Data items:
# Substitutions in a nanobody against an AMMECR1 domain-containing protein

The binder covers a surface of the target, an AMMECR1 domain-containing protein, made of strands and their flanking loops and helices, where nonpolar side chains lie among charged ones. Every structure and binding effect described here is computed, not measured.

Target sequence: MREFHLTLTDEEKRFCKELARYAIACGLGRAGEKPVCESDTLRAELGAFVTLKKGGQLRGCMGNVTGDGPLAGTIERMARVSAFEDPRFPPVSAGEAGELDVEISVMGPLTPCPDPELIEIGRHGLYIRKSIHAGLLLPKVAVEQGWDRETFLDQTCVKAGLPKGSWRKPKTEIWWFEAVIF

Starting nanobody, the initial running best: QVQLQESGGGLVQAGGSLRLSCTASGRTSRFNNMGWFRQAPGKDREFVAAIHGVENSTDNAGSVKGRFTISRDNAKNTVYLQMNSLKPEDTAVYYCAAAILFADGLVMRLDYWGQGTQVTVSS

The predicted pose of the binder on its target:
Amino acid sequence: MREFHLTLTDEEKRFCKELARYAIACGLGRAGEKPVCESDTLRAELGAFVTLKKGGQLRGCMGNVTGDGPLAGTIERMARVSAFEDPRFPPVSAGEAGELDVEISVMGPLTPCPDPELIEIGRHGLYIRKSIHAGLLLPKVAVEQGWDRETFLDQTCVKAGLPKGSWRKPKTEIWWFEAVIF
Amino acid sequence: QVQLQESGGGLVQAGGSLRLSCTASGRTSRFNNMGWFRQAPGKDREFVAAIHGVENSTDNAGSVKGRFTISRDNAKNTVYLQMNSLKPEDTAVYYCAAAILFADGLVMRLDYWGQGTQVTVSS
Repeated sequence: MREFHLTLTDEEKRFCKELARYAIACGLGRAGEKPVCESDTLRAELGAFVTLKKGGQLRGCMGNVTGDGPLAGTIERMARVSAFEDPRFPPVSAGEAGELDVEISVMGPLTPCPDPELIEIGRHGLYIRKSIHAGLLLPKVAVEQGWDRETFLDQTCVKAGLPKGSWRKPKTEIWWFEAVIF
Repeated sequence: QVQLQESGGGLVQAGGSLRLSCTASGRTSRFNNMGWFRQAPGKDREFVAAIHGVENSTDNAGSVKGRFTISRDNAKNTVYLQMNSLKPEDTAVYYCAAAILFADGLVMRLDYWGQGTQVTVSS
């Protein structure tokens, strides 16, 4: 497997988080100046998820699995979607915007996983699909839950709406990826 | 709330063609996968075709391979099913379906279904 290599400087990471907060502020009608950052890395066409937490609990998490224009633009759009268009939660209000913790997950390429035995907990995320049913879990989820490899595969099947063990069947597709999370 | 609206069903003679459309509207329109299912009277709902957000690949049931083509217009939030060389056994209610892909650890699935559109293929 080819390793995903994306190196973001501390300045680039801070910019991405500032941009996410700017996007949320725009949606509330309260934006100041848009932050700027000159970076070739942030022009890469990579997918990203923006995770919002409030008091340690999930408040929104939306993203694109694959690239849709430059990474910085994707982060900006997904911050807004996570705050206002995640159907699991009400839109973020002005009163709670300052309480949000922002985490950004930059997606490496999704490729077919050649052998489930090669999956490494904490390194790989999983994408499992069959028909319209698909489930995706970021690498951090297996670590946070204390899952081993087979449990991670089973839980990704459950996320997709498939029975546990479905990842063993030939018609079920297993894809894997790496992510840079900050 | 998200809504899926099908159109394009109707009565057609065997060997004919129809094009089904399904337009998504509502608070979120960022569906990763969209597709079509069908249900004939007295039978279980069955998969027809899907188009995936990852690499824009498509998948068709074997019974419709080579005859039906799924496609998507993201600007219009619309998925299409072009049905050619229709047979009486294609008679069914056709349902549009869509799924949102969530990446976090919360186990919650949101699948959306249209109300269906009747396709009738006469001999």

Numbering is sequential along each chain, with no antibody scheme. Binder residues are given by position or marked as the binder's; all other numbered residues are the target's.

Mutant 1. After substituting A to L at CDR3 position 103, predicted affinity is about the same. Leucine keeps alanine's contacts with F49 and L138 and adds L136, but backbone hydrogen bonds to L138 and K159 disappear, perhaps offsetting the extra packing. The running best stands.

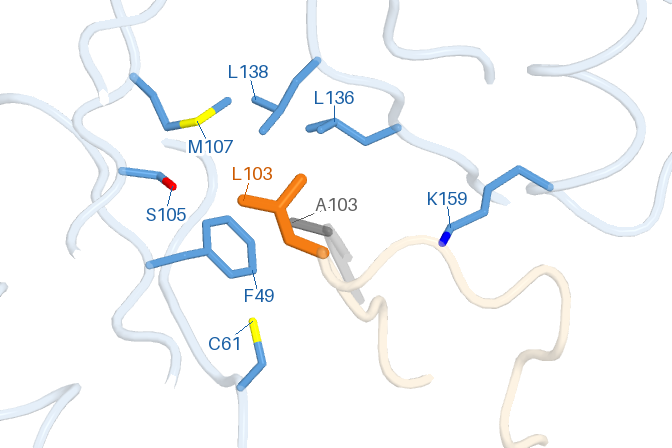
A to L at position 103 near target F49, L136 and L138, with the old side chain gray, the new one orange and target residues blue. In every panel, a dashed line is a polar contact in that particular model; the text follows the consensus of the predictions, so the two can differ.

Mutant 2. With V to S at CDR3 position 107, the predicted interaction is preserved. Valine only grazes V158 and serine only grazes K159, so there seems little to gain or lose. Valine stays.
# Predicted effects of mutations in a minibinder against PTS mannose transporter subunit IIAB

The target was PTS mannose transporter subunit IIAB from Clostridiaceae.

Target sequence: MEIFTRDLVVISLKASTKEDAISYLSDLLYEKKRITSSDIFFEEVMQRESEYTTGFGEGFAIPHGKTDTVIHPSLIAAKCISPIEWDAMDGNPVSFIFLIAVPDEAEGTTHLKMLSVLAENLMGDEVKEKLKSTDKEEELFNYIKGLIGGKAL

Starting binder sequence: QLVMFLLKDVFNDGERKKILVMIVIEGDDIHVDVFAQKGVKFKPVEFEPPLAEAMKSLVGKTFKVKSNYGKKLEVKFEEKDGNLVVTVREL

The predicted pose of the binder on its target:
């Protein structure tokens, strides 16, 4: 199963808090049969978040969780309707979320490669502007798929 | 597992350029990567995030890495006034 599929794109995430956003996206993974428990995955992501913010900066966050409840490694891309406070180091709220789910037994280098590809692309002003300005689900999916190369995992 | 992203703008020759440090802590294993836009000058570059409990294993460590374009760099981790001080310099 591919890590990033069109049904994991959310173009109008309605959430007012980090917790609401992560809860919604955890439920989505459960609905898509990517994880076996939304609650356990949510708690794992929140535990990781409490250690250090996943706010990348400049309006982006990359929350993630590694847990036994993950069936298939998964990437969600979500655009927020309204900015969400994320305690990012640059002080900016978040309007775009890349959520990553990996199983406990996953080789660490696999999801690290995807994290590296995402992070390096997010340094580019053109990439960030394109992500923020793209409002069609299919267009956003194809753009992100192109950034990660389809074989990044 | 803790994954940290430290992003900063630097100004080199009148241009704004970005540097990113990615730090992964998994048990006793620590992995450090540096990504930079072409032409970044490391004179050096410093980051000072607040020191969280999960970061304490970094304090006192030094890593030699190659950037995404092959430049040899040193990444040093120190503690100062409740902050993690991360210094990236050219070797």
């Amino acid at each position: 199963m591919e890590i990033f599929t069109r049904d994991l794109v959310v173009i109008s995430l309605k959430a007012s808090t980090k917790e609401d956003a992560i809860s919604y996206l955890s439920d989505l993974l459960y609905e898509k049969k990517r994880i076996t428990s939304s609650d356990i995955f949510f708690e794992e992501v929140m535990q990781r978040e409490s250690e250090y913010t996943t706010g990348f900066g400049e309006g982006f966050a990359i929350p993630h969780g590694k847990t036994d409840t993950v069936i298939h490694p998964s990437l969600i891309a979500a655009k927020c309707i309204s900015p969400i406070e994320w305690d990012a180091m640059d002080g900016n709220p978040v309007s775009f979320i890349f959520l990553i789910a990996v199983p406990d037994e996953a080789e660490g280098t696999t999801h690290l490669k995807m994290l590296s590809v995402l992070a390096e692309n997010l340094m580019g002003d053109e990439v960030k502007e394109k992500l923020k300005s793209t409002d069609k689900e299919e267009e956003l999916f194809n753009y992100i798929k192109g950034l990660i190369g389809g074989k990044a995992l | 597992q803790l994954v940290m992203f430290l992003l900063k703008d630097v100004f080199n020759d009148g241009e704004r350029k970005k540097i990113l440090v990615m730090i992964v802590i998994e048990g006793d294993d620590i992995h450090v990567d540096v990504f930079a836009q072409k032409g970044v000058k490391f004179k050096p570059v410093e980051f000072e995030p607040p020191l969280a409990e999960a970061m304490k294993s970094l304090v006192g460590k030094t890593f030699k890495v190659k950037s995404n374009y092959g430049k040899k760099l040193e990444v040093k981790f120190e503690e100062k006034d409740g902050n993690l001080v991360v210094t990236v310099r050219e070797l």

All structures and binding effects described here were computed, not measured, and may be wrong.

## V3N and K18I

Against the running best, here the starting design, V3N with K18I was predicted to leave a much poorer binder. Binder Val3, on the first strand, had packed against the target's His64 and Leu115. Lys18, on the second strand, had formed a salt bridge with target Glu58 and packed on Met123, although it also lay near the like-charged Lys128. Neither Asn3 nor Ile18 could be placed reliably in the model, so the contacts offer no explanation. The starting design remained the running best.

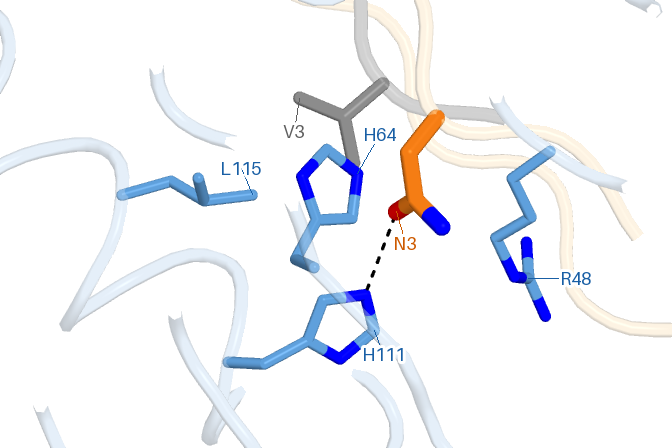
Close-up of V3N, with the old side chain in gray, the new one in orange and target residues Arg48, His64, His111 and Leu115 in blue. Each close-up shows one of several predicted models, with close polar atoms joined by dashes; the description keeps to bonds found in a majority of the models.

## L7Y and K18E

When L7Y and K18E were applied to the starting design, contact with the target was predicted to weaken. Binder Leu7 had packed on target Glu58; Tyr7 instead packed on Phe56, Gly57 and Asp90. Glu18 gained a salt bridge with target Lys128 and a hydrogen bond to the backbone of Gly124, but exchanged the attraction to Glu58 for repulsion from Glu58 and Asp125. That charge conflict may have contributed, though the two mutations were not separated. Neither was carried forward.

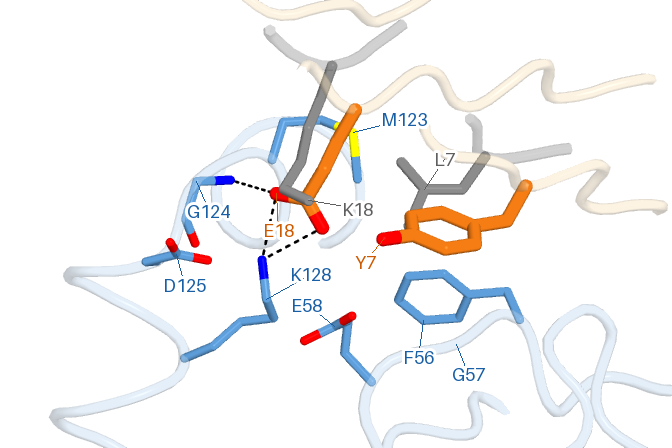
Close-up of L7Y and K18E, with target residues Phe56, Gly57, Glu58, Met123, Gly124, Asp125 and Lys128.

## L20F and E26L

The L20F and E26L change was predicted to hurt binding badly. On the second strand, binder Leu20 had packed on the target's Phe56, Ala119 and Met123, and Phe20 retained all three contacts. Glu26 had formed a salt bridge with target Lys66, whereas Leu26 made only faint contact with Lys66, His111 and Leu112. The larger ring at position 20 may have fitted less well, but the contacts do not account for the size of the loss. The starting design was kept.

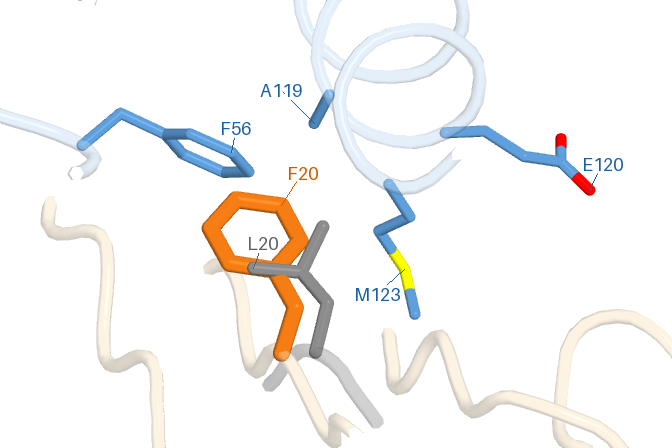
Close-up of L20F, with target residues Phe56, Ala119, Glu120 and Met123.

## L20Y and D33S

Assignment:
Retype, please, exactly the lines that begin with the one containing "Close-up of L7Y" and end at the last line of the entries above, both included, leaving out pictures.

Written answer:
Close-up of L7Y and K18E, with target residues Phe56, Gly57, Glu58, Met123, Gly124, Asp125 and Lys128.

## L20F and E26L

The L20F and E26L change was predicted to hurt binding badly. On the second strand, binder Leu20 had packed on the target's Phe56, Ala119 and Met123, and Phe20 retained all three contacts. Glu26 had formed a salt bridge with target Lys66, whereas Leu26 made only faint contact with Lys66, His111 and Leu112. The larger ring at position 20 may have fitted less well, but the contacts do not account for the size of the loss. The starting design was kept.

Close-up of L20F, with target residues Phe56, Ala119, Glu120 and Met123.

## L20Y and D33S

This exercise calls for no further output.